Allowing Mr. Obama to continue the schedule at one time developed by George W. Bush, Bill Clinton, and Ronald Reagan, while in the guise of Democratic Party politics, will be furthering the destruction of the American republic and its glorious Constitution. Maybe it's time to listen much more closely to the wisdom espoused by congressional leaders such as U.S. Rep. (Tx) Ron Paul, who has a standing resolution in the House of Representatives to abolish the Federal support system and to reinstate the gold thorough by restoring to the U.S. Congress its narrative 1, Section 8 power to coin money and to resolve its value. I would much rather hear an active U.S. citizen asserting the textual constitutional requirement that a President is required to be a natural born citizen of the U.S, than one spouting that a woman has a constitutional right to have, or not have, an abortion. For there are millions of literate Americans who have never read the U.S. Constitution and don't have any idea what their constitutional rights comprise. It is this prevailing ignorance of constitutional fact and law that is allowing Obama, and the many like him, to do their dirty work on the fabric of American government. It is good to remember that fascism does not have to be exerted from the extremism of conservative, or right-wing, political Military in order for its effect, the abrogation of human freedom, to be experienced. A denial of relaxation can as indeed be felt straight through greatest liberalism, in applying greatest federal constraint where it should not be applied. I, like Henry David Thoreau, believe that under the type of system espoused by the Framers, and defended by Madison, Hamilton, and Jay in the "Federalist Papers," the federal government is best when it governs least, or as the U.S. Constitution directs it to govern.

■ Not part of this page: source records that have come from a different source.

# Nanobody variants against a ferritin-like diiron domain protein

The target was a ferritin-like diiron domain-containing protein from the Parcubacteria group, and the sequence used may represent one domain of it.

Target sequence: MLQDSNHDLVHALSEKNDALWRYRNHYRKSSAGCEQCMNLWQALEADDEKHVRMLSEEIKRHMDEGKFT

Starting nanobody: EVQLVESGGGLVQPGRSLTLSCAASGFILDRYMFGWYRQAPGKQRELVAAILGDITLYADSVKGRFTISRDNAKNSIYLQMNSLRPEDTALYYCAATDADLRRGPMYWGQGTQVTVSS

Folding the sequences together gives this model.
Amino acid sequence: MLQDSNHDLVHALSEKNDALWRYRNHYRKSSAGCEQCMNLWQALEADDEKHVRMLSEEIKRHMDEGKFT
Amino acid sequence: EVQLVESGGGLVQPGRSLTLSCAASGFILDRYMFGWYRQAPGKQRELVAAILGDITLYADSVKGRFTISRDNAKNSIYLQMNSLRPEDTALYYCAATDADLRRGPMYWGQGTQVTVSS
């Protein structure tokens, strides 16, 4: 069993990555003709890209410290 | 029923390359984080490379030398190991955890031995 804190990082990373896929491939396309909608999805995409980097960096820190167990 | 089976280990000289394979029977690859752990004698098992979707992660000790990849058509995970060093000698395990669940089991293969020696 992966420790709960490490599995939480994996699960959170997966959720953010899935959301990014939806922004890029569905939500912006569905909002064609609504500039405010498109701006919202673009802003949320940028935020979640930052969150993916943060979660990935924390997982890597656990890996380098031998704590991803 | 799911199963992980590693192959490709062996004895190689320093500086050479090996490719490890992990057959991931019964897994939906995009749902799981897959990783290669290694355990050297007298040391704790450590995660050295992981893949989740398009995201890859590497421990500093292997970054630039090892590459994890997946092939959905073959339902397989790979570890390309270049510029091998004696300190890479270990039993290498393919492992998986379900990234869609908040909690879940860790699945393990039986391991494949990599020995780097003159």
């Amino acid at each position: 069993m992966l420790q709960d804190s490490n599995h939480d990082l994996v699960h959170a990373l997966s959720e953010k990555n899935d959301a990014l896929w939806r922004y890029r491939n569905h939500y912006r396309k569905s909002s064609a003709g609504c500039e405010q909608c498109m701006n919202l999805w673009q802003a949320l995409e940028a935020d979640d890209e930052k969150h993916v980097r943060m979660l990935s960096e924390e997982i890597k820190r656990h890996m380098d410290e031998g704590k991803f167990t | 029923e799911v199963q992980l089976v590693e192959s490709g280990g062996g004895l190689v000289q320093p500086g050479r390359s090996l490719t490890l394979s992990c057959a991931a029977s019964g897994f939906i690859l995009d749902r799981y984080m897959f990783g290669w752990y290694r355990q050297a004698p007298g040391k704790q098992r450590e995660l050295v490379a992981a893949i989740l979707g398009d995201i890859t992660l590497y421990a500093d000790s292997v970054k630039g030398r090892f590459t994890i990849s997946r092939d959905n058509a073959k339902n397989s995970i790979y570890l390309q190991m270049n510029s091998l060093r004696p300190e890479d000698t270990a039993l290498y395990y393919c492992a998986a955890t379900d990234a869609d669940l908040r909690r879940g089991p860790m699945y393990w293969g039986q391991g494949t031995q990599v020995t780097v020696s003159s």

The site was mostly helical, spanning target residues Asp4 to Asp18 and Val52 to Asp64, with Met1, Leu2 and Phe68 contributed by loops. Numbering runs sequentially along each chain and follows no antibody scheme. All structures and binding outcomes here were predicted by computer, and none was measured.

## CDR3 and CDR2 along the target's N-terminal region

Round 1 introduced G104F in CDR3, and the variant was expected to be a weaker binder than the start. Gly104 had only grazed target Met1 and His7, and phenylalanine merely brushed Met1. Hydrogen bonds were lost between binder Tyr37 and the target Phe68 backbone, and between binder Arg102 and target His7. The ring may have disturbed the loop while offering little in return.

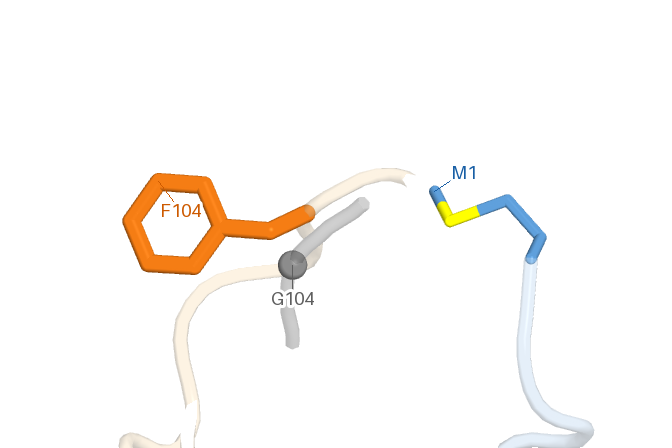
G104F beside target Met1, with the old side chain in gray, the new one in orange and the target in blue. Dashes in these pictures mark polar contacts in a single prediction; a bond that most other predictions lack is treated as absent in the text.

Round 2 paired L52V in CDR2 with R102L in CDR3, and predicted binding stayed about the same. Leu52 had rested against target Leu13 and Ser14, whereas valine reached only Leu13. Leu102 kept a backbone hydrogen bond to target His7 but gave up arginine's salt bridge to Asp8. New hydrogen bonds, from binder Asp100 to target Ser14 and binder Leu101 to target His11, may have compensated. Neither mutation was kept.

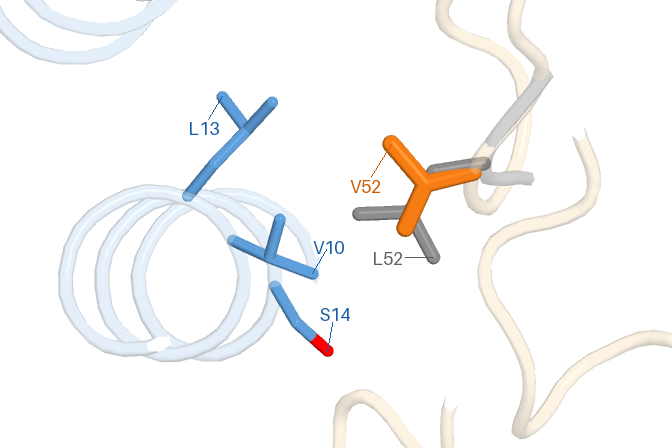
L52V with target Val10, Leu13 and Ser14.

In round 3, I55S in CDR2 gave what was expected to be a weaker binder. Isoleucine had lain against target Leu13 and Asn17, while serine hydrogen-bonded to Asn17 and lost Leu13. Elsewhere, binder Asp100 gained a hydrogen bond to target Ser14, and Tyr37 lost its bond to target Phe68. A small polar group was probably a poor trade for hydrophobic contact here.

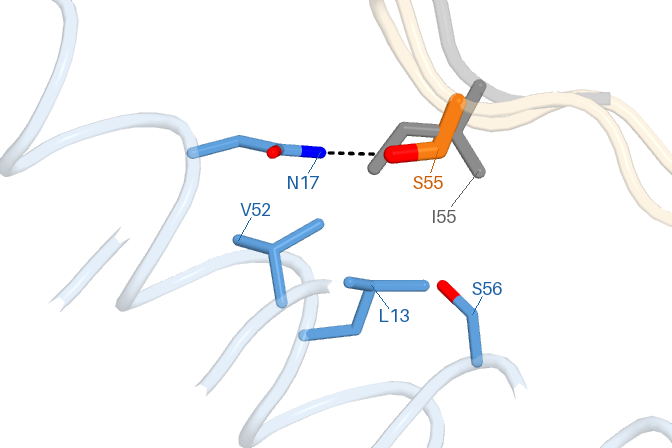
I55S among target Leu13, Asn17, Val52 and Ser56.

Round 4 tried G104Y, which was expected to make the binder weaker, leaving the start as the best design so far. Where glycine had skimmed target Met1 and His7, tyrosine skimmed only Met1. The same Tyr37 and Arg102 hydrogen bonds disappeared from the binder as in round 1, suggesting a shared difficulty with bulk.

In summation, I like to think about the response of the great Benjamin Franklin to a lady who curiously greeted him after he emerged from the Constitutional custom that had produced the U.S. Constitution. "What have you made in there," she asked. To her question, Franklin replied, "A republic, if you can keep it."
The Us menagerial branch - Constitutional Mandate, History, Obama, and BeyondThomas L. Pangle on the Federalist Papers Tube. Duration : 1.23 Mins.Thomas L. Pangle, Joe R. Long Chair in Democratic Studies at the University of Texas at Austin, discusses the Federalist Papers with the George Mason University Law & Economics Center.